(Assignment) Beginning with the first line of the data below, reproduce every line unchanged, ending with the line that holds "The target is".

[Opening Records supplied section]

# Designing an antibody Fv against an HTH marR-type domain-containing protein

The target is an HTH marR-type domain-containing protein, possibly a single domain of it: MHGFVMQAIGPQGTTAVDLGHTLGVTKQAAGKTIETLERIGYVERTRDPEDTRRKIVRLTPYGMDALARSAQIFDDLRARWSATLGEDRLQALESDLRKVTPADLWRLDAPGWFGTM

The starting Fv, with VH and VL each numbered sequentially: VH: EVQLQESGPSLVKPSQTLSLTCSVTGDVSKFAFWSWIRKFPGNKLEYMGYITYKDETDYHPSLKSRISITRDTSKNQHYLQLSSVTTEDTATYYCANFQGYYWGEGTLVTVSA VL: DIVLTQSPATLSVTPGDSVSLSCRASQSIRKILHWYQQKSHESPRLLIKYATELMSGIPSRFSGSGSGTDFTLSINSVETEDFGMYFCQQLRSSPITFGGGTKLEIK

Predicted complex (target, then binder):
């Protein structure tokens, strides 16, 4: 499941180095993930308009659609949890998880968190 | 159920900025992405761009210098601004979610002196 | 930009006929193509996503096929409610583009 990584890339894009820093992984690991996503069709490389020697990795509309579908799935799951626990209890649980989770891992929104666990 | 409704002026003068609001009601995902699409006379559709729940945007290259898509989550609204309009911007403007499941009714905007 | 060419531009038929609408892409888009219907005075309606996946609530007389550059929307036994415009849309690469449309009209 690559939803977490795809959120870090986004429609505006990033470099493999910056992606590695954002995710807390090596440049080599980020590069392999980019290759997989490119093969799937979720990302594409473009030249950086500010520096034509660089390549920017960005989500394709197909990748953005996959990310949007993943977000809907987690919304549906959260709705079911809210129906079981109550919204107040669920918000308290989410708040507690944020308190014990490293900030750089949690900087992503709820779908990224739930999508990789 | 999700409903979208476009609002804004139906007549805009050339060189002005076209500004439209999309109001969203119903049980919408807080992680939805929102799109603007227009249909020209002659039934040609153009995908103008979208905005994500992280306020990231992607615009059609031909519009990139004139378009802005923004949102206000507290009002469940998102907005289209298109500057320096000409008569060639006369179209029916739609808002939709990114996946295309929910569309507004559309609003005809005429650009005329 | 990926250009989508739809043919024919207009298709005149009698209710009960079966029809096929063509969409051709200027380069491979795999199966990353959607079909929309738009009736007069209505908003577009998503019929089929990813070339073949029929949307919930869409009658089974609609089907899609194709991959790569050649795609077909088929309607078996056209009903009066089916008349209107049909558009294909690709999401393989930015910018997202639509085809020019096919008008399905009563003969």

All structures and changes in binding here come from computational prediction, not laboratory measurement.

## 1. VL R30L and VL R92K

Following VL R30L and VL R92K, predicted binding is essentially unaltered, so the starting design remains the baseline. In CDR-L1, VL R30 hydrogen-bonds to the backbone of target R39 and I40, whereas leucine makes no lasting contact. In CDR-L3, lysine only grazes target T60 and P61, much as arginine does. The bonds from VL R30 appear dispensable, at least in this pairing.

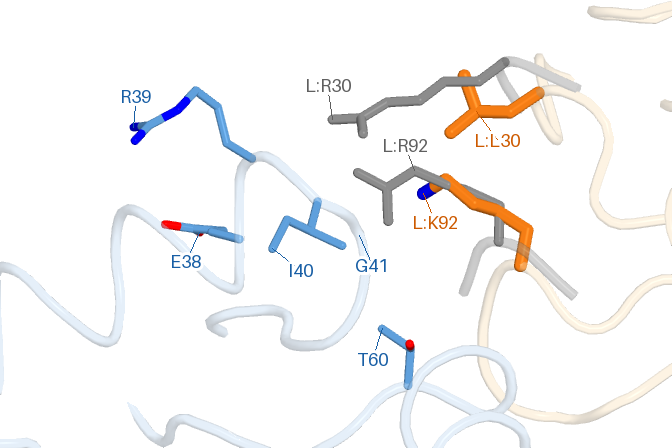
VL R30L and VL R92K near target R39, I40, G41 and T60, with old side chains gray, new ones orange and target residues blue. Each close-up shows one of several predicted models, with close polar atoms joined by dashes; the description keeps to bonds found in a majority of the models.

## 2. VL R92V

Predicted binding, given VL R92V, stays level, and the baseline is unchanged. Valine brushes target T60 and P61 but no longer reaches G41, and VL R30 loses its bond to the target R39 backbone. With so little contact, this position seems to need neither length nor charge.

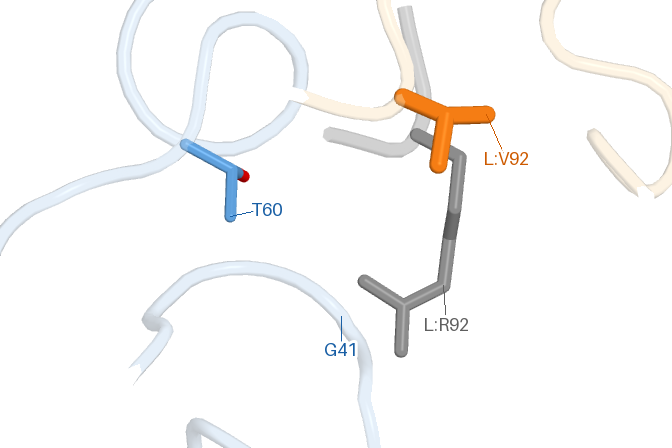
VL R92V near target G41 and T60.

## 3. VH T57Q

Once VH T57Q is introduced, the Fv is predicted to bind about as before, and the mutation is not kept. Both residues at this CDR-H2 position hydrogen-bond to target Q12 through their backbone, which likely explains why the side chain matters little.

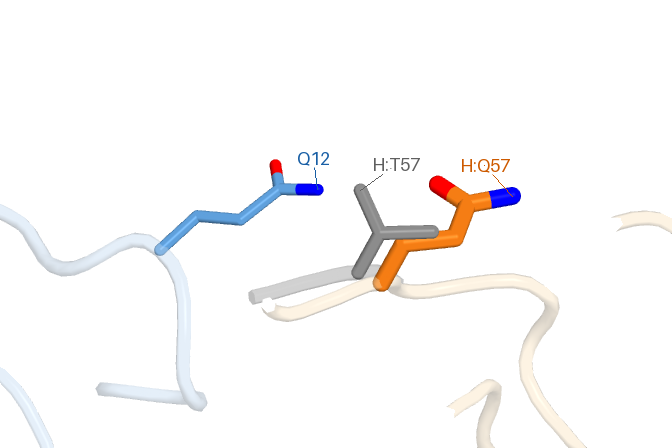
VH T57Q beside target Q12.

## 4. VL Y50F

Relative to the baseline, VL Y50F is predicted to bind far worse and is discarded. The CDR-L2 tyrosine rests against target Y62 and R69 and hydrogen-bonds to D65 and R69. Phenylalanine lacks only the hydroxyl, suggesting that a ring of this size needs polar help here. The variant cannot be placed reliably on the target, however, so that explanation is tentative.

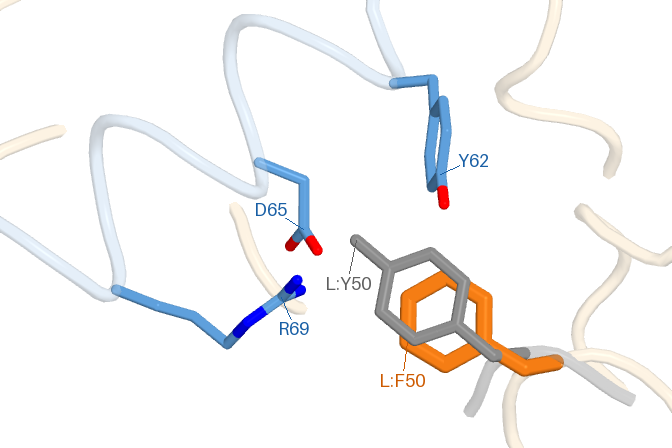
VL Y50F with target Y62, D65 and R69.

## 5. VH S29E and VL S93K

[Closing Records supplied section]

(Finished task)
# Designing an antibody Fv against an HTH marR-type domain-containing protein

The target is an HTH marR-type domain-containing protein, possibly a single domain of it: MHGFVMQAIGPQGTTAVDLGHTLGVTKQAAGKTIETLERIGYVERTRDPEDTRRKIVRLTPYGMDALARSAQIFDDLRARWSATLGEDRLQALESDLRKVTPADLWRLDAPGWFGTM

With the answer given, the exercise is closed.